Stored data entries
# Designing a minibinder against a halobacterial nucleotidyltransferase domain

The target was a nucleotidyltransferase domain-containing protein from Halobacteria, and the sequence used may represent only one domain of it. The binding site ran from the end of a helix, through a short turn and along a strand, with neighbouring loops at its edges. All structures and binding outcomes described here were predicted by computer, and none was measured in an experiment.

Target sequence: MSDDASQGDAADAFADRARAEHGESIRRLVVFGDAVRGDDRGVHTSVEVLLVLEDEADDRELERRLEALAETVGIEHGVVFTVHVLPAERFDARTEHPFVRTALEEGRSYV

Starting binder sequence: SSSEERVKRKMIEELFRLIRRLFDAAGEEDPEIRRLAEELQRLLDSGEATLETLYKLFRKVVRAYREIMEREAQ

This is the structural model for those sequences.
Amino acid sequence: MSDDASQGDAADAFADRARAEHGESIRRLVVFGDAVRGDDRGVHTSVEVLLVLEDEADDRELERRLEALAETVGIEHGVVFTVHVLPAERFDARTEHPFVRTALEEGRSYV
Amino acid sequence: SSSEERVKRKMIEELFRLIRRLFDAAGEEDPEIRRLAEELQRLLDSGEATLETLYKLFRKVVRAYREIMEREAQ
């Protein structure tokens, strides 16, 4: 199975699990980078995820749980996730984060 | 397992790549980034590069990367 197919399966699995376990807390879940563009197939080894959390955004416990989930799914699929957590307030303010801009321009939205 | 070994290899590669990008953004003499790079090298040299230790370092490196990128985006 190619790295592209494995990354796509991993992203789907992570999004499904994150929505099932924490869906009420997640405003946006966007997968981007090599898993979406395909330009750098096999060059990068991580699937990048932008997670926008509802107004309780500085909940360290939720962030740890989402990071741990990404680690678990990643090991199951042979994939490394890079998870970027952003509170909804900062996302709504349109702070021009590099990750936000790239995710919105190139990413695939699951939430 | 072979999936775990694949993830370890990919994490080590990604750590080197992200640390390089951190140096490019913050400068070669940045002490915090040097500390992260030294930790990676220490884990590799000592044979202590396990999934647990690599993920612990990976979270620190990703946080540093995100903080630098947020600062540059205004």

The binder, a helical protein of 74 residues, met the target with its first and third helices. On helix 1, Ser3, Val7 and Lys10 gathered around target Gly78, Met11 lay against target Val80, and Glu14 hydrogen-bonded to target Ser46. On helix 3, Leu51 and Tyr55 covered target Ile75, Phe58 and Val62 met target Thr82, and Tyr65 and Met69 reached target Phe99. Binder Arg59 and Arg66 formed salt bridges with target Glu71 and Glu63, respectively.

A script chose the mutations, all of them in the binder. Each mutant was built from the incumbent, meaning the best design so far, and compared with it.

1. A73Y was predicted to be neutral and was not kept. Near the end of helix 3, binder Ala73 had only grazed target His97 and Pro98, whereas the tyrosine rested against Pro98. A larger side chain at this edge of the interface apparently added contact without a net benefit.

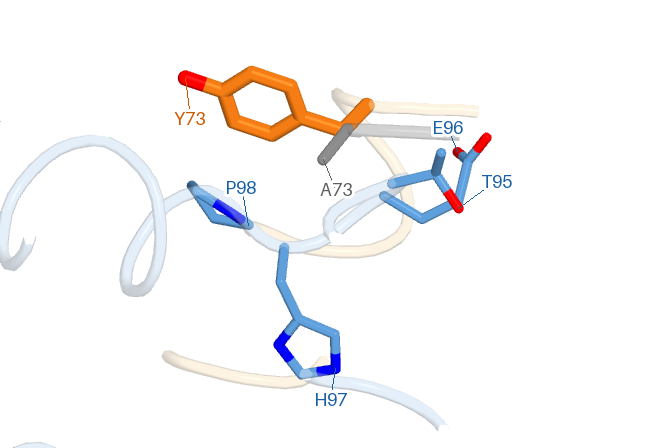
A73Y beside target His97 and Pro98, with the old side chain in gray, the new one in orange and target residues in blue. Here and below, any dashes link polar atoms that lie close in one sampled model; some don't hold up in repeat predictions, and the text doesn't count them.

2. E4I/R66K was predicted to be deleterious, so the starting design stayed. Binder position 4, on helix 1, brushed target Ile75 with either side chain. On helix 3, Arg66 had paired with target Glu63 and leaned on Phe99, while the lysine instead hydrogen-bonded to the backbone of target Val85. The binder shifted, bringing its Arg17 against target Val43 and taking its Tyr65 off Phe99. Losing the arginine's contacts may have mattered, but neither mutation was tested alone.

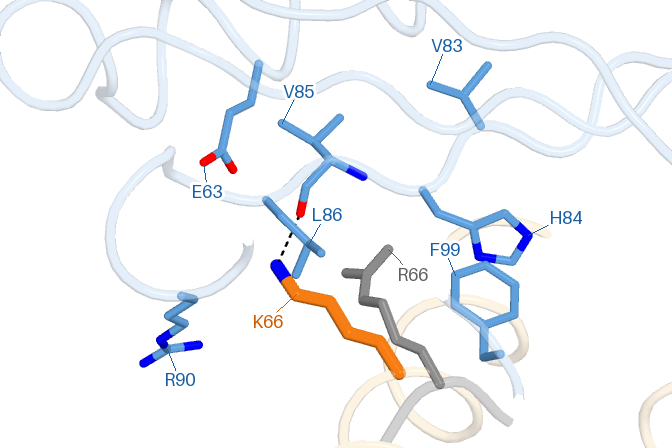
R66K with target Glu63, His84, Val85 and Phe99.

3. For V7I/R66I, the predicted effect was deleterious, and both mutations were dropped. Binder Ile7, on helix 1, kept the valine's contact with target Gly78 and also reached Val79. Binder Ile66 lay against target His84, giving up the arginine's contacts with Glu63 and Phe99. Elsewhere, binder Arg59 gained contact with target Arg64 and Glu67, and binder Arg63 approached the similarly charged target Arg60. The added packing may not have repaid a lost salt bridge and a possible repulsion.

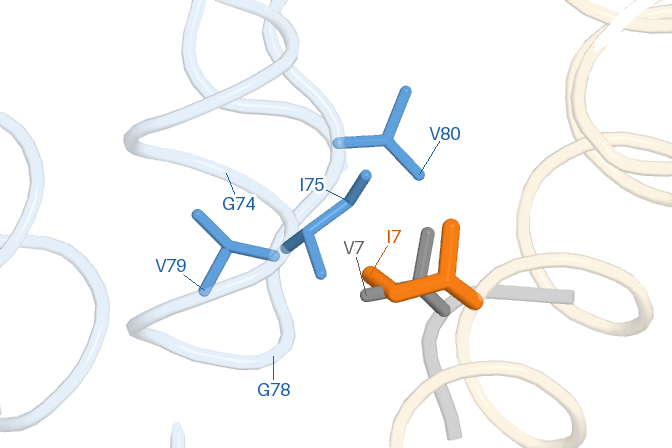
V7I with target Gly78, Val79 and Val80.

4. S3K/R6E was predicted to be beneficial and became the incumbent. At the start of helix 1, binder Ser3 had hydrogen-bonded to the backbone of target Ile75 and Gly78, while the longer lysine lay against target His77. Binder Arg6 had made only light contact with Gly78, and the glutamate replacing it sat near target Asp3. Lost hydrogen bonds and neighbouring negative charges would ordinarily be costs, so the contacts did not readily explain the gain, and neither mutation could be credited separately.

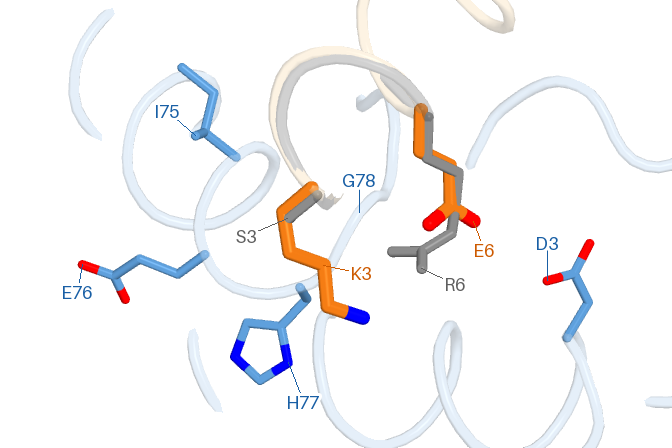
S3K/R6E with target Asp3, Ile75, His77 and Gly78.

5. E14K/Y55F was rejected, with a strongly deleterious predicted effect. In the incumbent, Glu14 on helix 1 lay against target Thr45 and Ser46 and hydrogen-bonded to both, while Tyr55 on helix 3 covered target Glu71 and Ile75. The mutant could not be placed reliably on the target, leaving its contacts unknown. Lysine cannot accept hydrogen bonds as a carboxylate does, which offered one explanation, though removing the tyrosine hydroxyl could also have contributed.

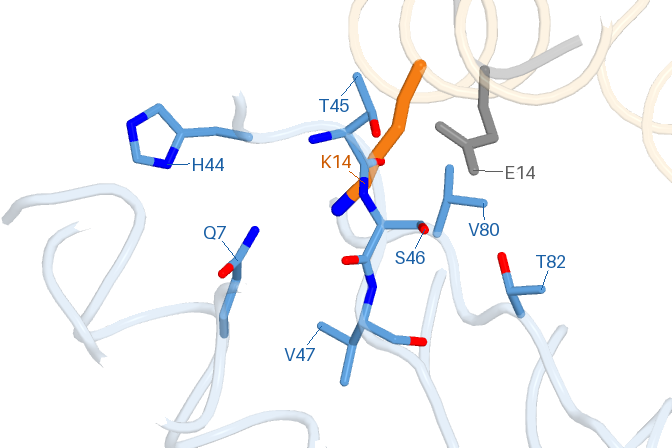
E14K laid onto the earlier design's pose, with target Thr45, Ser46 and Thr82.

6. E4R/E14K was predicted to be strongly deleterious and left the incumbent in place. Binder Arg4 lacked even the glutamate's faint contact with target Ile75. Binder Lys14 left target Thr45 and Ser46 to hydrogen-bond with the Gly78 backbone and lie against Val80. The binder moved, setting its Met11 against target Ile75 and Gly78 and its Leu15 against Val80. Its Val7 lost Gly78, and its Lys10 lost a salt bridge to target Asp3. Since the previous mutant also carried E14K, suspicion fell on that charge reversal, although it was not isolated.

### WHAT YOU SHOULD DO
Repeat exactly, and only, the entries from the line with "R66K with target" through the line with "V7I with target Gly78, Val79 and Val80.". Pictures are skipped.

### SOLUTION FOR THIS TASK
R66K with target Glu63, His84, Val85 and Phe99.

3. For V7I/R66I, the predicted effect was deleterious, and both mutations were dropped. Binder Ile7, on helix 1, kept the valine's contact with target Gly78 and also reached Val79. Binder Ile66 lay against target His84, giving up the arginine's contacts with Glu63 and Phe99. Elsewhere, binder Arg59 gained contact with target Arg64 and Glu67, and binder Arg63 approached the similarly charged target Arg60. The added packing may not have repaid a lost salt bridge and a possible repulsion.

V7I with target Gly78, Val79 and Val80.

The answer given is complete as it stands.